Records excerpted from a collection
■ ■ ■ ■ ■

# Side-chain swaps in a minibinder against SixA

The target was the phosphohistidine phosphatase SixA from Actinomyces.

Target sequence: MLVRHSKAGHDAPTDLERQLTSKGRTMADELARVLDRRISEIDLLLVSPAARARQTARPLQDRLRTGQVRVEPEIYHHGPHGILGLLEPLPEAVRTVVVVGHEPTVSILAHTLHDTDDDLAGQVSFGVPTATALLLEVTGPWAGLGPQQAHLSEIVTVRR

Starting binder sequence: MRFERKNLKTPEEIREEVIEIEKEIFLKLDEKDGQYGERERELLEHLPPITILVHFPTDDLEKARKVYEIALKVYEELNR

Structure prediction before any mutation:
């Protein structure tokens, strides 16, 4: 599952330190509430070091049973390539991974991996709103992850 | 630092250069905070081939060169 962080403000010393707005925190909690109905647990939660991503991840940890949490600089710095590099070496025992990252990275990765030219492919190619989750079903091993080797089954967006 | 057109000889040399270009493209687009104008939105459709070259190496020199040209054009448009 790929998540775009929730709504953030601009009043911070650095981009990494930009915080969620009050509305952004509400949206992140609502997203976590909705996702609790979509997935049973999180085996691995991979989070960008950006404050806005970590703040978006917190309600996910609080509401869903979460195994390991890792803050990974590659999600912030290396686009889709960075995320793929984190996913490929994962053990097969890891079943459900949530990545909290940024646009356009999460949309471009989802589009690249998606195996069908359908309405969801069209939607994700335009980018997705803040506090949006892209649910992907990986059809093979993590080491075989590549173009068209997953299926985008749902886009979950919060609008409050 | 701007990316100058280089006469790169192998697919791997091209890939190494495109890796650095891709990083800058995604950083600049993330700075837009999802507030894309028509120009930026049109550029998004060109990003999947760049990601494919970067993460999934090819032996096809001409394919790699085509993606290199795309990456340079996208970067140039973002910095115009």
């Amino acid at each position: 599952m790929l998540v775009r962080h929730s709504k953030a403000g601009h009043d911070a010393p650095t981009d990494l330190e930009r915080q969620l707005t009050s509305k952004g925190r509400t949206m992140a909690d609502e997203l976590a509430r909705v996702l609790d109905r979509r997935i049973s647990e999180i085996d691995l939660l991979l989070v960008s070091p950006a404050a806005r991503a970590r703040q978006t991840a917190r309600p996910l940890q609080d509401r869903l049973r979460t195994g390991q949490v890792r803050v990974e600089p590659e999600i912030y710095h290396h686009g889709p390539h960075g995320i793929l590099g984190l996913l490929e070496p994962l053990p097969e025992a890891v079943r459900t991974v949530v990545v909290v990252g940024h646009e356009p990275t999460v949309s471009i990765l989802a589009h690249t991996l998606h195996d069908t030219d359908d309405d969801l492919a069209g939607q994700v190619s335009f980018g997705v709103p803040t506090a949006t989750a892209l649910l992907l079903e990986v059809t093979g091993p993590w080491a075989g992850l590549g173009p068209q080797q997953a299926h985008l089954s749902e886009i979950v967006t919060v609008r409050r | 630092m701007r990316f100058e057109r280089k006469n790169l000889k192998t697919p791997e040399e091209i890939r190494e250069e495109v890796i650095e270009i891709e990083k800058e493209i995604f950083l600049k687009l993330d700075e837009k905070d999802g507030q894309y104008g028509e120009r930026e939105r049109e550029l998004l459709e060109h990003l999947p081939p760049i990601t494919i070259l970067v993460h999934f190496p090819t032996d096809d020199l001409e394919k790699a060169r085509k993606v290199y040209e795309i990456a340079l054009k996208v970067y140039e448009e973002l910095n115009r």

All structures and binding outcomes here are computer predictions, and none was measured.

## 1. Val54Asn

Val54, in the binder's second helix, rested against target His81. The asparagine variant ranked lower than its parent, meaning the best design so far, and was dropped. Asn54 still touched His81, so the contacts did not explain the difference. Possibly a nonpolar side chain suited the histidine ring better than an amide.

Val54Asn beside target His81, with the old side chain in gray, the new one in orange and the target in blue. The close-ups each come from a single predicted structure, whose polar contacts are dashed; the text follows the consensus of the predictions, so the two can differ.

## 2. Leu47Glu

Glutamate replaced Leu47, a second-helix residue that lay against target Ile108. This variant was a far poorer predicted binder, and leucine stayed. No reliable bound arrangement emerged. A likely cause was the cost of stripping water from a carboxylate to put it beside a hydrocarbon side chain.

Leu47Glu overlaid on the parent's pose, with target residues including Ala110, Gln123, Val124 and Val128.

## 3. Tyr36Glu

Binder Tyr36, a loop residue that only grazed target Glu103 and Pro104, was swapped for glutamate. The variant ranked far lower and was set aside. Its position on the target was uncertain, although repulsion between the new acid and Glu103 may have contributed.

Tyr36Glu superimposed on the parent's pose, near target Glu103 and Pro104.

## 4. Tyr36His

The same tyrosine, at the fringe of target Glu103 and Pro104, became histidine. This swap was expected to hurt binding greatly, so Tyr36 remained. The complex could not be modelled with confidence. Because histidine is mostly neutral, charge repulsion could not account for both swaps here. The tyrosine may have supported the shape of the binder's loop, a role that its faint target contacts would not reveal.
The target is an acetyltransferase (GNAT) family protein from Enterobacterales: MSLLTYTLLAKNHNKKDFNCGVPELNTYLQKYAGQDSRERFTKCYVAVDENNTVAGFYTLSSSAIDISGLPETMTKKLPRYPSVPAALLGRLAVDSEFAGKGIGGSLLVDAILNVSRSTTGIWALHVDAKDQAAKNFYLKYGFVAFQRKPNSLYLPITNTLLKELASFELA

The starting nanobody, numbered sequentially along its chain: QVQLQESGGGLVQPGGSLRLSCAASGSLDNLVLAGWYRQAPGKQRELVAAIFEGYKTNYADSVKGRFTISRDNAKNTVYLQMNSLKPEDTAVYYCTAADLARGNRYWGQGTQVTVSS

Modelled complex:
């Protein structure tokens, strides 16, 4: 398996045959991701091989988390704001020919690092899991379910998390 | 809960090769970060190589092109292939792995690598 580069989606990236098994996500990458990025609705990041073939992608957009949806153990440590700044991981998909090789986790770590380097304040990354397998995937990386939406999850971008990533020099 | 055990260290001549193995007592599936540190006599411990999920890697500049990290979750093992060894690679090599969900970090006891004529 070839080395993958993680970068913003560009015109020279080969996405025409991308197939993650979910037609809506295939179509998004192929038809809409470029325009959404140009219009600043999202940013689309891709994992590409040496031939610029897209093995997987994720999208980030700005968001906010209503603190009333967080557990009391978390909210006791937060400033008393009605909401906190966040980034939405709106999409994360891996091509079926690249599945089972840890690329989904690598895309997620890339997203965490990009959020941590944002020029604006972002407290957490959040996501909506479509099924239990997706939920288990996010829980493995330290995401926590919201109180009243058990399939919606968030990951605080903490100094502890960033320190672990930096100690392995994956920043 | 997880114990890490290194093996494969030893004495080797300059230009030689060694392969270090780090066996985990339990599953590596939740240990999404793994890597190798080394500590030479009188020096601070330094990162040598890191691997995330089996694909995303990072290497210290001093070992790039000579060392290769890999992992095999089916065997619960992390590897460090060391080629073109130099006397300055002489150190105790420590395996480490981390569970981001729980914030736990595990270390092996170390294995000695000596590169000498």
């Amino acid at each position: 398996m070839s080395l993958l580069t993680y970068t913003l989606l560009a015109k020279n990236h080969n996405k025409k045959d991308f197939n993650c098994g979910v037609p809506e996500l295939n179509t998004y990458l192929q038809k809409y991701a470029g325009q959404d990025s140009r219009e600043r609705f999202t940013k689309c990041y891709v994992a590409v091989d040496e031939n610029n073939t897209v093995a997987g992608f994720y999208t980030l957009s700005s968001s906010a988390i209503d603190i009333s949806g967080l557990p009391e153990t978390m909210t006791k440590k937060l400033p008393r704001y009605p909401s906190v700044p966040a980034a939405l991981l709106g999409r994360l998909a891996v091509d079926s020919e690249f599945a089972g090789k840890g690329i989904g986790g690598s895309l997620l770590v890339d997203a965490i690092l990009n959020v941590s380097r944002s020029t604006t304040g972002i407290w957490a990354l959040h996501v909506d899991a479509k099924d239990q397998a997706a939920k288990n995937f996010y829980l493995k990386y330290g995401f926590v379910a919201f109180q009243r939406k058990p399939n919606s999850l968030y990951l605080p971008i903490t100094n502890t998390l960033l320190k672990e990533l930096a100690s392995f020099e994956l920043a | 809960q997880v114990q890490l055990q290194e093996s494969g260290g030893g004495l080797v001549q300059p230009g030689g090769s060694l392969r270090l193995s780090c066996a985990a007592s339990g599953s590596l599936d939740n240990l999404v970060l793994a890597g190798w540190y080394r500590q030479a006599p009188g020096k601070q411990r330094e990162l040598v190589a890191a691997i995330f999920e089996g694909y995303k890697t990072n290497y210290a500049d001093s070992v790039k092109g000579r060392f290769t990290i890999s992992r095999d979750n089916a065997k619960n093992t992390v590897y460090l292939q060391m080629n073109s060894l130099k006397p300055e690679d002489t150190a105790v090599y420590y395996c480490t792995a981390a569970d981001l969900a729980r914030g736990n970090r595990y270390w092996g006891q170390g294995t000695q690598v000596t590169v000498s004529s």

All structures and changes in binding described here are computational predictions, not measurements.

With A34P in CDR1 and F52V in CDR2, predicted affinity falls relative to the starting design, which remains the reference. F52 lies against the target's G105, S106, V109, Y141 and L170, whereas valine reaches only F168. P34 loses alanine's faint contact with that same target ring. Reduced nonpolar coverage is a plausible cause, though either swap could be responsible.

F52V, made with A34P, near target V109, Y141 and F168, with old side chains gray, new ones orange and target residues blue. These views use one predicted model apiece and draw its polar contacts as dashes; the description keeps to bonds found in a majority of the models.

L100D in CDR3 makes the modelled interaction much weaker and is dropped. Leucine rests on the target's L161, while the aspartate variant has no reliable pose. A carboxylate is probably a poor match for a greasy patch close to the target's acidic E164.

■ ■ ■ ■ ■

* [Task brief]: Repeat the records above line by line, from the first line through the line that contains "Structure prediction before".

* [Written answer]:
# Side-chain swaps in a minibinder against SixA

The target was the phosphohistidine phosphatase SixA from Actinomyces.

Target sequence: MLVRHSKAGHDAPTDLERQLTSKGRTMADELARVLDRRISEIDLLLVSPAARARQTARPLQDRLRTGQVRVEPEIYHHGPHGILGLLEPLPEAVRTVVVVGHEPTVSILAHTLHDTDDDLAGQVSFGVPTATALLLEVTGPWAGLGPQQAHLSEIVTVRR

Starting binder sequence: MRFERKNLKTPEEIREEVIEIEKEIFLKLDEKDGQYGERERELLEHLPPITILVHFPTDDLEKARKVYEIALKVYEELNR

Structure prediction before any mutation:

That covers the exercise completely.